A single number is required: how many lines below include the string "design".
*** Block opens ***
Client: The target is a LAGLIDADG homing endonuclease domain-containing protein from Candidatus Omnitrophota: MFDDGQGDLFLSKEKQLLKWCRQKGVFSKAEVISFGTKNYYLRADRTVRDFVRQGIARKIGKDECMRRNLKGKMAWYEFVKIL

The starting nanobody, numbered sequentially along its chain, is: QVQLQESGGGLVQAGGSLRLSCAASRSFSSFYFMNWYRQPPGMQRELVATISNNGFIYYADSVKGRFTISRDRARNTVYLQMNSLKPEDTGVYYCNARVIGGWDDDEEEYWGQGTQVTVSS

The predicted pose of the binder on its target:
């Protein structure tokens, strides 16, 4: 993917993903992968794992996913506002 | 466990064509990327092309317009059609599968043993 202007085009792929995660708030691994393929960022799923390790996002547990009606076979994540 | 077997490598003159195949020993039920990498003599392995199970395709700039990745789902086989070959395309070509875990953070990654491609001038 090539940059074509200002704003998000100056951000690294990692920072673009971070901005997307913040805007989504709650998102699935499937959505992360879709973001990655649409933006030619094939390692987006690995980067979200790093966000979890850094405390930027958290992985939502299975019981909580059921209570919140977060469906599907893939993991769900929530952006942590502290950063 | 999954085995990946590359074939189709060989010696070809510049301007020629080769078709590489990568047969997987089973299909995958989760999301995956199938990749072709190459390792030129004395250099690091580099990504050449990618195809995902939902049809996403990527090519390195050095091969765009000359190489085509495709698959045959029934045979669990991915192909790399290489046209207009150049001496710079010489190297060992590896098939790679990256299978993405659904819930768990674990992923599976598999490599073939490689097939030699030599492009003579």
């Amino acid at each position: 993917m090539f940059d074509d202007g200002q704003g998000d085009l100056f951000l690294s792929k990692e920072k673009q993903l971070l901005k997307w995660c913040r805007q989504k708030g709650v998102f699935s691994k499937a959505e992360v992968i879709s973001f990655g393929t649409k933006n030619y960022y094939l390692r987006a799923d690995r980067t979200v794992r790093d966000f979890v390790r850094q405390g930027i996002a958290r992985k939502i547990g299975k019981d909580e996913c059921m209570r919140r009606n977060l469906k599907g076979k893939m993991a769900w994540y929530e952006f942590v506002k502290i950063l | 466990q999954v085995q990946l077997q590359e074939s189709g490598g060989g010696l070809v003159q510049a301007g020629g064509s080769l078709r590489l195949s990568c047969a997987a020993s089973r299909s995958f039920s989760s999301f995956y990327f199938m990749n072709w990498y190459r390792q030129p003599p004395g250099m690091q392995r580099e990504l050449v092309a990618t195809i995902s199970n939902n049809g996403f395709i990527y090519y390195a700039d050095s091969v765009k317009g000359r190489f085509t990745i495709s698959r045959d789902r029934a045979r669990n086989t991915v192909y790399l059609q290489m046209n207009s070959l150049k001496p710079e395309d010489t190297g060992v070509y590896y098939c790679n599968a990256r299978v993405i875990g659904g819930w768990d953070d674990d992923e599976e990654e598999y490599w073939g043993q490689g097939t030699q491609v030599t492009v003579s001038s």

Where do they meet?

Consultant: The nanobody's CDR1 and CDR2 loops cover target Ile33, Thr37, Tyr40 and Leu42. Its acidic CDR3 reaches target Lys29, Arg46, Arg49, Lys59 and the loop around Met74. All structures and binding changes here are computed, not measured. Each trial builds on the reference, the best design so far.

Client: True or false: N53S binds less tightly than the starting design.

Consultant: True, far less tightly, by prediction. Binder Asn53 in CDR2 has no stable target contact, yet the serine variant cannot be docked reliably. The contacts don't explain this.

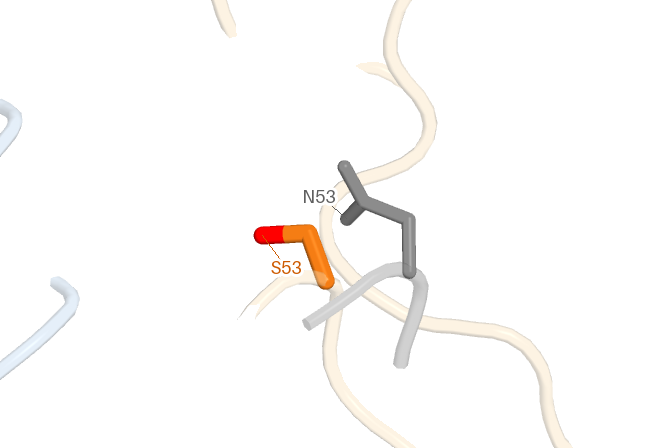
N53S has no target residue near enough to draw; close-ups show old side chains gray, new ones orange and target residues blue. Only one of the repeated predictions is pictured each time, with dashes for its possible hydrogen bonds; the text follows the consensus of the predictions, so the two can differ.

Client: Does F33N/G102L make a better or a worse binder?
*** Block closes ***
RESPONSE — 2